Records supplied section start
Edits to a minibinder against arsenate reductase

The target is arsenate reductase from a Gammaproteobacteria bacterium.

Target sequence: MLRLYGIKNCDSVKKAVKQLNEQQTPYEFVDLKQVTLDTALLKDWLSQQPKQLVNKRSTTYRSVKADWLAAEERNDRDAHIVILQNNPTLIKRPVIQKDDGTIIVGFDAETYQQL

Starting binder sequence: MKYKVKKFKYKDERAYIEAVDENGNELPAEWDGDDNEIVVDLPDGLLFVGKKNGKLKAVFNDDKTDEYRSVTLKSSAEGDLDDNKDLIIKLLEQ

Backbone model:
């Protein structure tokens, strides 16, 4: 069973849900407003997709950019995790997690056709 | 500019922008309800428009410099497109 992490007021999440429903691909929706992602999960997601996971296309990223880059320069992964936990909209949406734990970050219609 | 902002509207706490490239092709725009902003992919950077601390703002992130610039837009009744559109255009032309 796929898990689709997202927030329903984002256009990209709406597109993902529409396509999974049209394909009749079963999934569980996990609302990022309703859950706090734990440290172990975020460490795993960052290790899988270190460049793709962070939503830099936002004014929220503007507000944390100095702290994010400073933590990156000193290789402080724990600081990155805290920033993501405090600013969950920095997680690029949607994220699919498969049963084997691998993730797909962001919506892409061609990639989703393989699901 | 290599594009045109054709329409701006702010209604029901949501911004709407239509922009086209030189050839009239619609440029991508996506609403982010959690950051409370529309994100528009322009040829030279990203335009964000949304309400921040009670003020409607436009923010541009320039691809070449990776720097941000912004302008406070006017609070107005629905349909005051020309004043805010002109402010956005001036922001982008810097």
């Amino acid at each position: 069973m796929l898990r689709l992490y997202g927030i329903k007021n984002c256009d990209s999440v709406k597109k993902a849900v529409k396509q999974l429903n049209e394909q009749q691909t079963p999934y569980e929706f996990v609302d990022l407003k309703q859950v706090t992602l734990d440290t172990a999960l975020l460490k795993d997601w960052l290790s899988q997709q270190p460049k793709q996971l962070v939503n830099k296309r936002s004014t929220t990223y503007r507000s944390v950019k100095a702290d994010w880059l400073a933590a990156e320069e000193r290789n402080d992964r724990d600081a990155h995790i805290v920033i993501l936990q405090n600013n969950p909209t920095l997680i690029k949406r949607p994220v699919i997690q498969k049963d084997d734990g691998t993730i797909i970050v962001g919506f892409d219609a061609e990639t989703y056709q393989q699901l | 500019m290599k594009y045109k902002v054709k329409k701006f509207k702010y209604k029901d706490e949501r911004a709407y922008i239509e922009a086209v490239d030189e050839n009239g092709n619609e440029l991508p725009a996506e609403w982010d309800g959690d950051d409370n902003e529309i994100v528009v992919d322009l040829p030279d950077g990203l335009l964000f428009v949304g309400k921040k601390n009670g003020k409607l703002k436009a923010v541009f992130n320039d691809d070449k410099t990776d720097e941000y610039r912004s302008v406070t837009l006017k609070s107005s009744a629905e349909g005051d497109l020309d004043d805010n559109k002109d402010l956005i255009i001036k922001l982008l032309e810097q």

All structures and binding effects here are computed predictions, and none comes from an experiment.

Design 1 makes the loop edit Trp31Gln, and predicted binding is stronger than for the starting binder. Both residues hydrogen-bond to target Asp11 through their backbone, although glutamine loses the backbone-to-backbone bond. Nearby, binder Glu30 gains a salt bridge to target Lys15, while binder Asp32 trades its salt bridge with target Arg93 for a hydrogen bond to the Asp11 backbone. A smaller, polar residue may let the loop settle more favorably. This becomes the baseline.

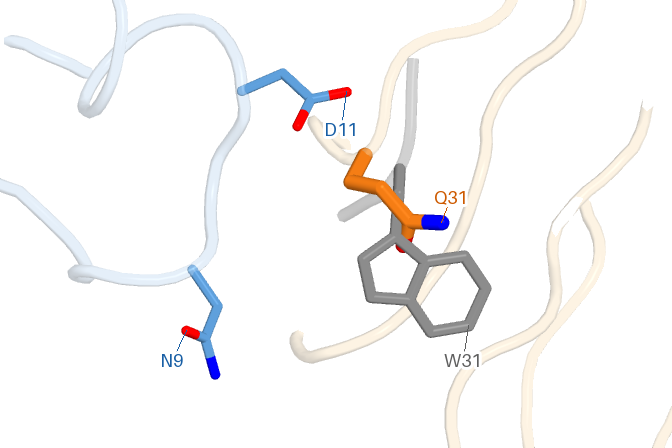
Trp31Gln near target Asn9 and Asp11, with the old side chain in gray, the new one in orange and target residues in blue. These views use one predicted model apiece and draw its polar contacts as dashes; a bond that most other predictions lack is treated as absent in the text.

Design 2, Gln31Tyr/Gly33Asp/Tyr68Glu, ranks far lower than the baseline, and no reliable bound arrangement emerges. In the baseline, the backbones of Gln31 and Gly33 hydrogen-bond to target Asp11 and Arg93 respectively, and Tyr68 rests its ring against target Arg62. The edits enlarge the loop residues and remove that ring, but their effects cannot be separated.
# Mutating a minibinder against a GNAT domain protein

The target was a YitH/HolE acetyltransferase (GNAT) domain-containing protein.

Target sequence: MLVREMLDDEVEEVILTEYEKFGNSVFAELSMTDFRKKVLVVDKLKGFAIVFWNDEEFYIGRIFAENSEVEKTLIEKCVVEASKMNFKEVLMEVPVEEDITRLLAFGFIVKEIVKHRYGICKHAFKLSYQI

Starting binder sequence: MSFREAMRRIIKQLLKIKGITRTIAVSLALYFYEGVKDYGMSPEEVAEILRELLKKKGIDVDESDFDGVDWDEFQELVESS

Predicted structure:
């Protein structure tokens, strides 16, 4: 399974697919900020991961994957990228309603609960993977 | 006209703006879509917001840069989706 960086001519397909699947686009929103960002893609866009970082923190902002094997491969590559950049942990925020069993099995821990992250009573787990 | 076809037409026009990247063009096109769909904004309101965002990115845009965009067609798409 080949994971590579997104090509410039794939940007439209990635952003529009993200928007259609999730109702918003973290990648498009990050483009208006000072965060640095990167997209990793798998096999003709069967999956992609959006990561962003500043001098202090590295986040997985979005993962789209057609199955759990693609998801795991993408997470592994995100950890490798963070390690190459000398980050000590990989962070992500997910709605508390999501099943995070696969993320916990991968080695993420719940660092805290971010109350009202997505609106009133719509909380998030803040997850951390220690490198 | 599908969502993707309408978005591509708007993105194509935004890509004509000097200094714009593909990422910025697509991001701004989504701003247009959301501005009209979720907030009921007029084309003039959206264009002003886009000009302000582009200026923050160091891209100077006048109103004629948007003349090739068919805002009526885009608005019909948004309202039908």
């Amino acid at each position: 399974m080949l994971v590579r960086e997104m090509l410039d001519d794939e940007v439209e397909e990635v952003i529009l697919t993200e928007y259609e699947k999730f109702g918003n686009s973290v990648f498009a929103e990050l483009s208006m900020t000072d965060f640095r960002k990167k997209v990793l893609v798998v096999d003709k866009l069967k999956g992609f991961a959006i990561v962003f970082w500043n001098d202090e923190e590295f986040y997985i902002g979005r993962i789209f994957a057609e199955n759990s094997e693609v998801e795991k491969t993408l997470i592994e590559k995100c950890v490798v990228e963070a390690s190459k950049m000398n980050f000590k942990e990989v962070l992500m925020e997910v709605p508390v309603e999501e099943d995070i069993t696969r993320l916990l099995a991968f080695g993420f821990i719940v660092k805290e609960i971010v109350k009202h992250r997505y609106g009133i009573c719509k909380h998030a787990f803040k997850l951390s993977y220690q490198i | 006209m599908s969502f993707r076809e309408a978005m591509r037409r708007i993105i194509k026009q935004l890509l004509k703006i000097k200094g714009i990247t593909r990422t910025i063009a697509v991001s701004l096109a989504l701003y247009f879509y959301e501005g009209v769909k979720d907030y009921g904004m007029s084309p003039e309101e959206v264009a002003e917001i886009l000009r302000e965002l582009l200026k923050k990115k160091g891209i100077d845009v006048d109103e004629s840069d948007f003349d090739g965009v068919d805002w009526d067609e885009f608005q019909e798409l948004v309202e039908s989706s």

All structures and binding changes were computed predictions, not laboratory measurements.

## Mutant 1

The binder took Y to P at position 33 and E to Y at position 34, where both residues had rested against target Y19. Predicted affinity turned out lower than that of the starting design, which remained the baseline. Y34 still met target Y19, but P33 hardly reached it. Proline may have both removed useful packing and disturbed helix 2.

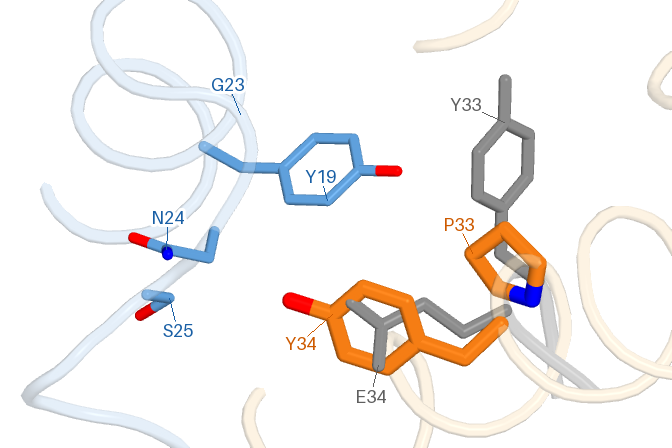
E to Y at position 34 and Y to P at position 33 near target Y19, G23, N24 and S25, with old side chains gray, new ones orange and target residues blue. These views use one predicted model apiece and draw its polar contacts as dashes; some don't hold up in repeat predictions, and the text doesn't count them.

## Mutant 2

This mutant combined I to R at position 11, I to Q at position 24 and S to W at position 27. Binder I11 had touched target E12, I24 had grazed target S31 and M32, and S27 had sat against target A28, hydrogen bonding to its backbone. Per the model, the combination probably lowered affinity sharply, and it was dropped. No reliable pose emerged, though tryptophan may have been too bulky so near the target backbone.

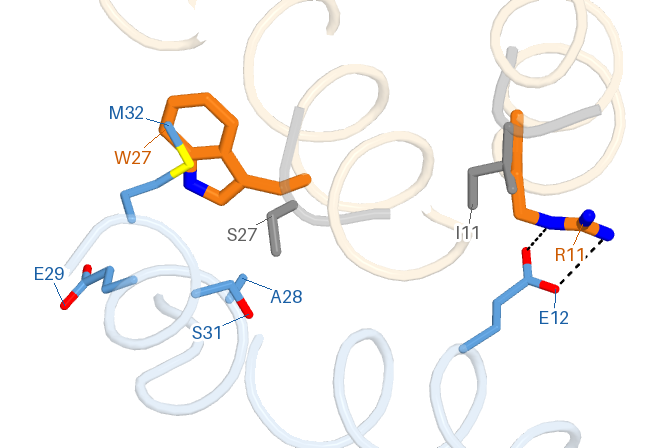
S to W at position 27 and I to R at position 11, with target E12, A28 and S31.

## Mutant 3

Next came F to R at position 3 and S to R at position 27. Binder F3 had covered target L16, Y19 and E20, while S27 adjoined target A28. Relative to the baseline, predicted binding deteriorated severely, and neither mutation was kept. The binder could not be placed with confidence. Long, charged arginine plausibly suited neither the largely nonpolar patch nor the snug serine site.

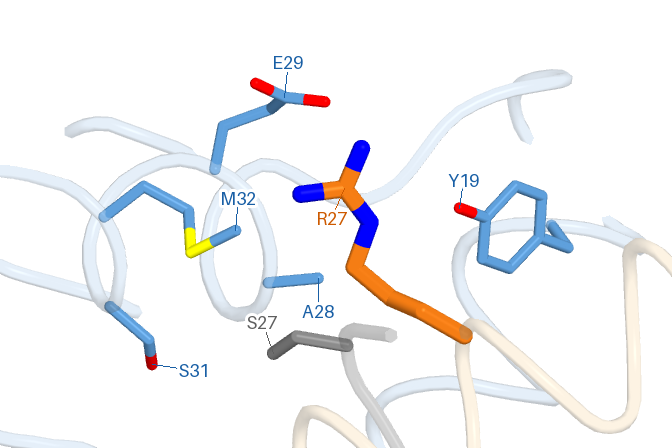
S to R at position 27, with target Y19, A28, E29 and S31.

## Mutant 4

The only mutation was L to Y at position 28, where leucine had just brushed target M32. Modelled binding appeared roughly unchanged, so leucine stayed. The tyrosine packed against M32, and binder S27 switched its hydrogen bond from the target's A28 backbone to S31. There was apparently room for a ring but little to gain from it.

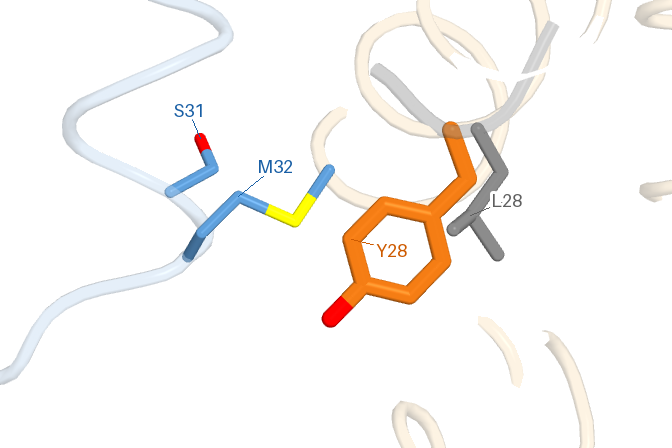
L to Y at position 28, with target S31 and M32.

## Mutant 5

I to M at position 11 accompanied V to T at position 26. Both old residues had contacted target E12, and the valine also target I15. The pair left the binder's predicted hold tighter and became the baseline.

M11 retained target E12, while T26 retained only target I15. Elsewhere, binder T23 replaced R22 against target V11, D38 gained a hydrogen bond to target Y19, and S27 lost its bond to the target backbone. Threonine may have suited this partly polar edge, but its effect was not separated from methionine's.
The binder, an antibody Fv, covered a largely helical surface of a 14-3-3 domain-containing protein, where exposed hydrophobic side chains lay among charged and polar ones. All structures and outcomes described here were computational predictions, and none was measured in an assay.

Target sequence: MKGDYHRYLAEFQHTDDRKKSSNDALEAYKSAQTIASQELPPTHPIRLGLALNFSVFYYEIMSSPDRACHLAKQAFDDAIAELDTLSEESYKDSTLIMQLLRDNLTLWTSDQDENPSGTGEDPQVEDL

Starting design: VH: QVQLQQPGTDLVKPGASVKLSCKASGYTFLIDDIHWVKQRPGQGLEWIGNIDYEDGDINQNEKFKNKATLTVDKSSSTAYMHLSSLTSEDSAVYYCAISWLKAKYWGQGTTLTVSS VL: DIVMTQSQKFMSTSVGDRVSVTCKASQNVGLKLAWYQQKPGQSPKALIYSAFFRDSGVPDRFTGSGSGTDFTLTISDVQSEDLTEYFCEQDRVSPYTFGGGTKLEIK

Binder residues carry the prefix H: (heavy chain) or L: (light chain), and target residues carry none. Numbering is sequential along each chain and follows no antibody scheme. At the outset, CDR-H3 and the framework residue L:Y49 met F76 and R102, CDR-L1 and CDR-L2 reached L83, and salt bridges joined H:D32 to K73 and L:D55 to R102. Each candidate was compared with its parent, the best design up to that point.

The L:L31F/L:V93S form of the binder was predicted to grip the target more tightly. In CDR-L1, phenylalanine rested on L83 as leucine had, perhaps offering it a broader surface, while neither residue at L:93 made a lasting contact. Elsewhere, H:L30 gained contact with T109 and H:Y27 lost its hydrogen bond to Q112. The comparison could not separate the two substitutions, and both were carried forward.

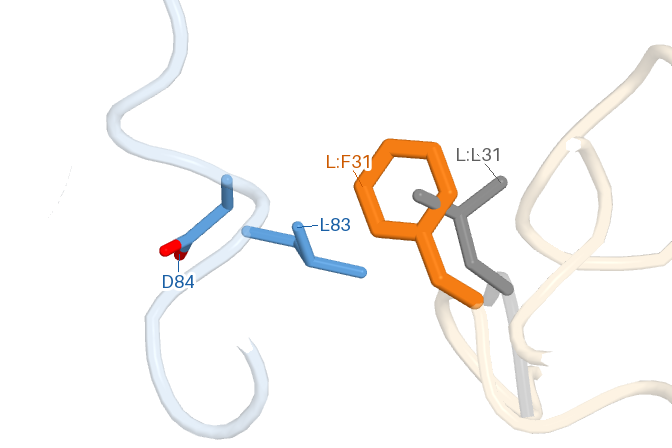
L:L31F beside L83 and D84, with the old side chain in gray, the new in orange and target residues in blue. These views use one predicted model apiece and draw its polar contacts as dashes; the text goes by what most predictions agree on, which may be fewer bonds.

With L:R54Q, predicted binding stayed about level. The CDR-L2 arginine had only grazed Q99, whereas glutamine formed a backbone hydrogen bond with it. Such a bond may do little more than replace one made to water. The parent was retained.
Records supplied section end
**Task prompt:** Filter the records for the word "minibinder" and show every line that has it.

**Solution for this task:**
Edits to a minibinder against arsenate reductase
# Mutating a minibinder against a GNAT domain protein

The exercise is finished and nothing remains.